Supplementary Tables 1 - 3 from Long-Range Chromatin Interactions Drive Mutant TERT Promoter Activation

Supplementary Table 1. Differential gene expression data list of BLM6 and BLM14 cells (-146C>T vs. -146C) for the genes that were predicted to be off-targets of the guide RNA that has been used for the CRISPR/Cas9 genome engineering. Supplementary Table 2. Table showing list of interacting regions obtained from 4C analysis. 4C was performed in BLM6 and BLM14 cells. Differential interactions were obtained from 4C analysis. List shows the genomic coordinates (column 1-3) and their Refseq identities (column 4) of regions interacting with mutant Tert promoter. Column 5 shows whether the regions were tested by 3C-qPCR assay. Y = Yes, N=No. Column 6 shows whether the region was removed by CRISPR/Cas9 editing in the later part of the study. * mark is named as T-INT1 region. Supplementary Table 3. Primer sequences for ChIP-qPCR, 4C and 3C and RT-qPCR experiments.

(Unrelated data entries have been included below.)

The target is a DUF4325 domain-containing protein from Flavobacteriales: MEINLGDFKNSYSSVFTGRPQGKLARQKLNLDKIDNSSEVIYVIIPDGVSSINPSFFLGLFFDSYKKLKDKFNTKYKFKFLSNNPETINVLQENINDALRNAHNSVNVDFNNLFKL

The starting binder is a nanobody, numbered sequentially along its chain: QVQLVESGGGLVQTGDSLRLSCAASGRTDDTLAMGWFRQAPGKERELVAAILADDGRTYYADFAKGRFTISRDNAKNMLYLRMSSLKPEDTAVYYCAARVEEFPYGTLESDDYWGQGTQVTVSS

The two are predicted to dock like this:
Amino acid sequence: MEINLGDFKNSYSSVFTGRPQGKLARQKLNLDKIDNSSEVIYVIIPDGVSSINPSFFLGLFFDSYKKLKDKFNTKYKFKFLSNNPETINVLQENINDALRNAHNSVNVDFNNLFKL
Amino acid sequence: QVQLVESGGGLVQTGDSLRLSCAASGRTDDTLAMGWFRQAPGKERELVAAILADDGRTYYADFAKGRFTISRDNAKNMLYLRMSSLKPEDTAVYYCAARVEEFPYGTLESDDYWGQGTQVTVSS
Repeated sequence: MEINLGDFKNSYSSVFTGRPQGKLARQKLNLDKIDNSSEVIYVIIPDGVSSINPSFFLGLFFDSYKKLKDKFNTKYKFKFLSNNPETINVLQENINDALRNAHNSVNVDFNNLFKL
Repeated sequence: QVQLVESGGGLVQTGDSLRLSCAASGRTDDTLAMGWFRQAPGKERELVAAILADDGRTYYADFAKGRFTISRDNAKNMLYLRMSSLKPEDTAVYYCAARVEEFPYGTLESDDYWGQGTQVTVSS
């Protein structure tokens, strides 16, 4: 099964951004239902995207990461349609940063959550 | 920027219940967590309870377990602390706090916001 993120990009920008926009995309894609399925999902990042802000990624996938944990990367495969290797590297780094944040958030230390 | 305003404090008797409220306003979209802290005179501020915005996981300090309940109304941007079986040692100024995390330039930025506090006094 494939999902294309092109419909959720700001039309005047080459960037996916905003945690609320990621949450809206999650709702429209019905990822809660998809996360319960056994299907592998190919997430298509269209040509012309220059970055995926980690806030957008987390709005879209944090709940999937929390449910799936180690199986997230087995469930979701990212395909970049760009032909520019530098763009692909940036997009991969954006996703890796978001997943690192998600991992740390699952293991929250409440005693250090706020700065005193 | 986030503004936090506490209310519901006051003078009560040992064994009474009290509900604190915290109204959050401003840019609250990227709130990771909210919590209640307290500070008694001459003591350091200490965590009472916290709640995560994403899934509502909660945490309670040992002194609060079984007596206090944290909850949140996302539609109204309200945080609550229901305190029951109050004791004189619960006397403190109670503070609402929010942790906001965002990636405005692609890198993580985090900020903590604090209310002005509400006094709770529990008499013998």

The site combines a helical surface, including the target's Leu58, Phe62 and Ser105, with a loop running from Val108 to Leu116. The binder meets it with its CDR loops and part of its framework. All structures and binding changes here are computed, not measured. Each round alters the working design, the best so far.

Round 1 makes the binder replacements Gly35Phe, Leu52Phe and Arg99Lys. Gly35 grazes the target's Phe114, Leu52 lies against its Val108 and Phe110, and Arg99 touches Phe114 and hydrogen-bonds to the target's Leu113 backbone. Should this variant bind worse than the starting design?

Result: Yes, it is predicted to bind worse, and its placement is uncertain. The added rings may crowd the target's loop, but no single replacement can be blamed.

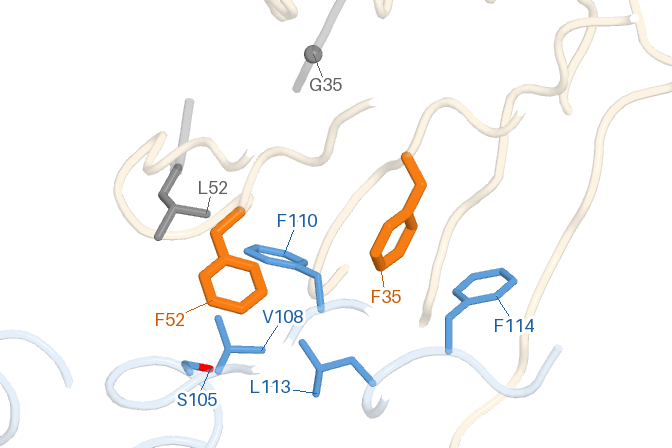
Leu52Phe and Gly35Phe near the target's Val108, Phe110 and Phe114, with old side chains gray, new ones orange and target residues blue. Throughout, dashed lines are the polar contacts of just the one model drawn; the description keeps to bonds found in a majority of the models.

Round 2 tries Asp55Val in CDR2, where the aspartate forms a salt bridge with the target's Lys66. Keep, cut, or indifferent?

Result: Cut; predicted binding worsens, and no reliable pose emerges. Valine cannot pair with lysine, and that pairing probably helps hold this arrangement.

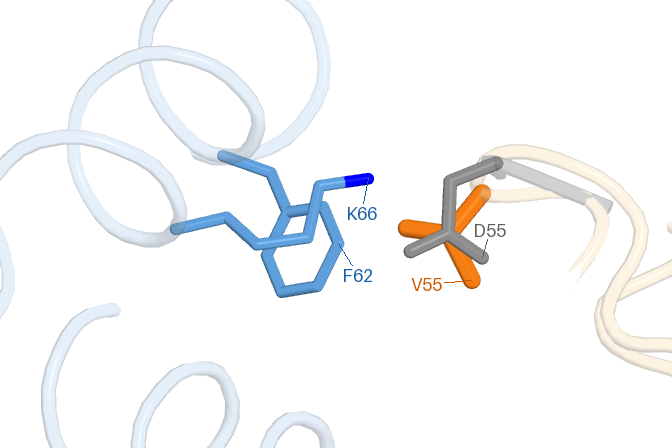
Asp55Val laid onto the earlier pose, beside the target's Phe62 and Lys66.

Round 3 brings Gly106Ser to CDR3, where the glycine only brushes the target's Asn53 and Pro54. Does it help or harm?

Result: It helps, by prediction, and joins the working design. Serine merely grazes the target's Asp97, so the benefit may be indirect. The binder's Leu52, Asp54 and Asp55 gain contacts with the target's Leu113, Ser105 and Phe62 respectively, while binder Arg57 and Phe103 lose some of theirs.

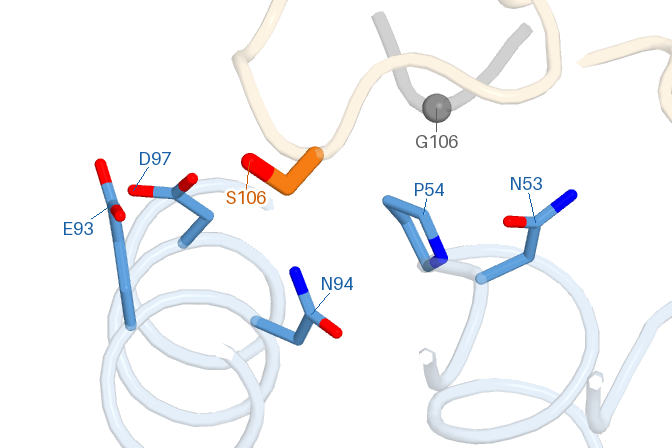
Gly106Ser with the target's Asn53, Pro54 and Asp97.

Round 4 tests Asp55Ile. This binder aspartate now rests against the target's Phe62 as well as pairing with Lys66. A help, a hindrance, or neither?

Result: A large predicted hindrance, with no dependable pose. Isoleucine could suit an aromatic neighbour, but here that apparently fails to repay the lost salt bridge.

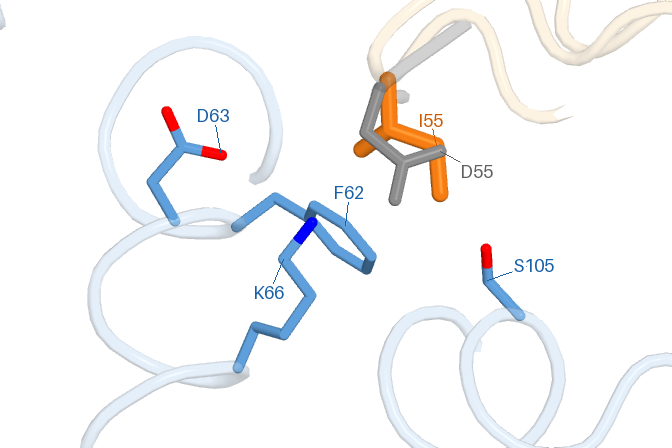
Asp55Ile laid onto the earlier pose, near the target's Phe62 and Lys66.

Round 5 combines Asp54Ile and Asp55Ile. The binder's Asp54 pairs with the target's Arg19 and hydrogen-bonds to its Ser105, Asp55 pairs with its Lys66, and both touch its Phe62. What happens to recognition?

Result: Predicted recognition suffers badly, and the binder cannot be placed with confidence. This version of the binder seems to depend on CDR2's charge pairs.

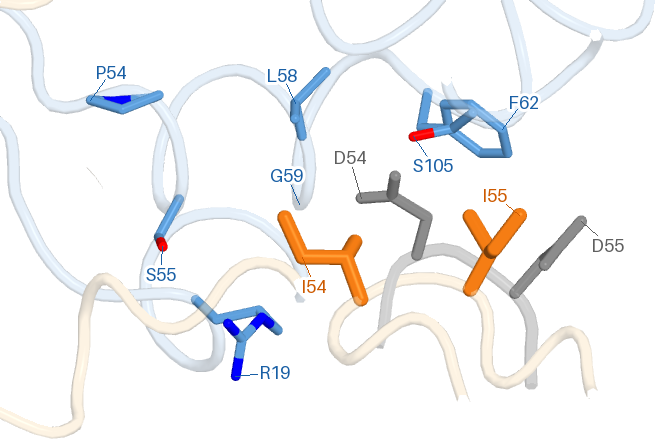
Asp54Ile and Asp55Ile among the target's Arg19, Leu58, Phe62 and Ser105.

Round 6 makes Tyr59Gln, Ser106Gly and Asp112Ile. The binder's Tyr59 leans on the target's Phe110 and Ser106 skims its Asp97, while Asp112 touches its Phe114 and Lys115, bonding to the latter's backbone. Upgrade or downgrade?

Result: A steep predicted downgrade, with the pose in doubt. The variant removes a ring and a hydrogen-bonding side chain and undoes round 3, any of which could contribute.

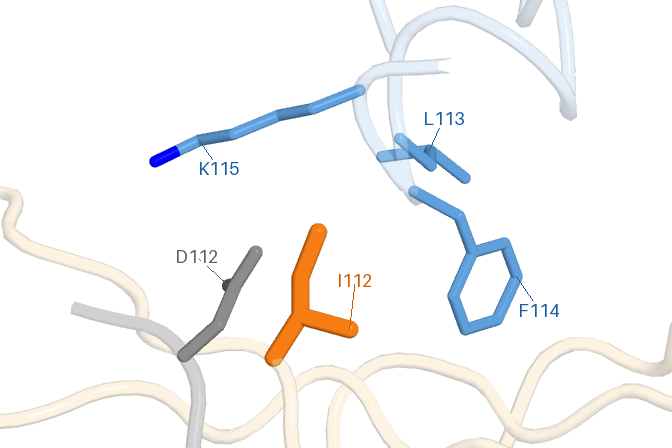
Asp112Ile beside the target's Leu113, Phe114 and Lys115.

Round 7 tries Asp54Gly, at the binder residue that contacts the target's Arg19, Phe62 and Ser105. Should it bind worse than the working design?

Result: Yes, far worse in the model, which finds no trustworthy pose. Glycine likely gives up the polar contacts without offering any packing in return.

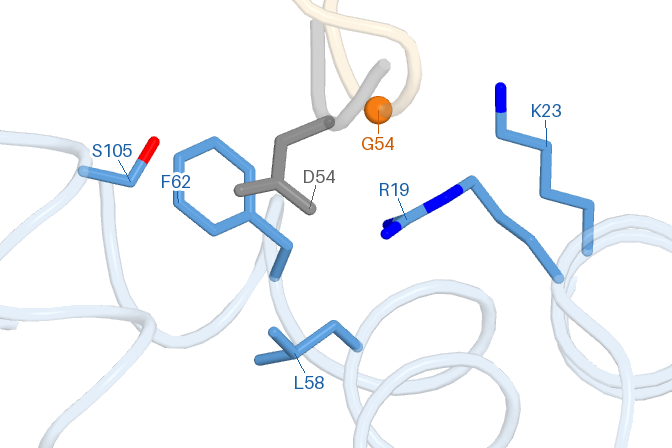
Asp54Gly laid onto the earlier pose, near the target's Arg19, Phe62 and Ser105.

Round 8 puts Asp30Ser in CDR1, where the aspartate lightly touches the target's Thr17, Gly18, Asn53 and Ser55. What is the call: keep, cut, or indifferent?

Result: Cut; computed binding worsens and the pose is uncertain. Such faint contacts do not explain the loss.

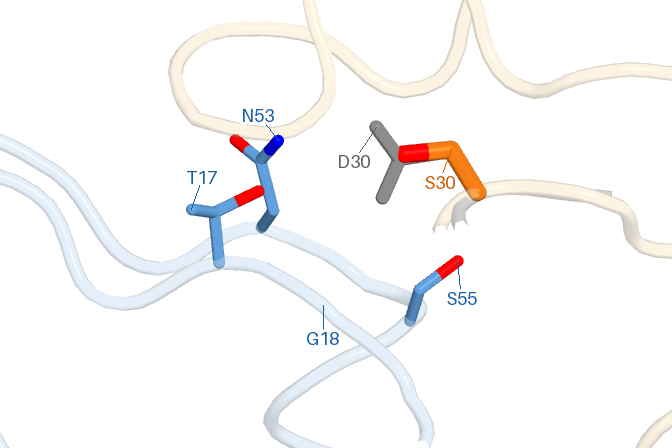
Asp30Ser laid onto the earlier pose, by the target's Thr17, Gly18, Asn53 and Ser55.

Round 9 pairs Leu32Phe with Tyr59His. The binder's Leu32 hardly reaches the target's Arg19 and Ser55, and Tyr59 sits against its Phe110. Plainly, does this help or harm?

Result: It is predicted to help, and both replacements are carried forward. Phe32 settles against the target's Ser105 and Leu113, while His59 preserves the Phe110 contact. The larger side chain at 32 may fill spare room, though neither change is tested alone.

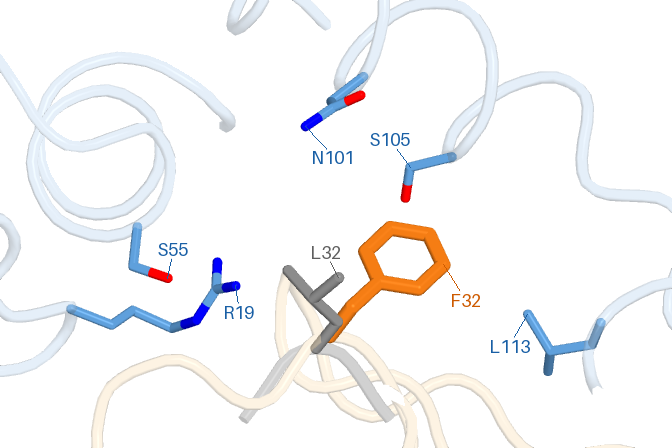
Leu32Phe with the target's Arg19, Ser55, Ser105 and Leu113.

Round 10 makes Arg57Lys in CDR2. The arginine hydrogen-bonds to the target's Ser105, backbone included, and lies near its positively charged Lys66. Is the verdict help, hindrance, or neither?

补充表1。本列表为BLM6与BLM14细胞中，以-146C>T与-146C为比较组的差异基因表达数据集，涉及本次CRISPR/Cas9基因组编辑所用向导RNA（guide RNA）的预测脱靶基因。 补充表2。本表格列出了4C染色体构象捕获（4C）分析得到的染色质互作区域列表。本次4C分析在BLM6与BLM14细胞中开展，通过该分析获得了差异互作区域。该列表包含与突变型Tert启动子互作区域的基因组坐标（第1至3列）及其RefSeq标识信息（第4列）；第5列标注了该区域是否经3C-qPCR实验验证，其中Y代表是，N代表否；第6列标注了该区域是否在本研究后续环节中通过CRISPR/Cas9编辑被移除。带*号的区域被命名为T-INT1区域。 补充表3。本表格列出了ChIP-qPCR、4C、3C以及RT-qPCR实验所用的引物序列。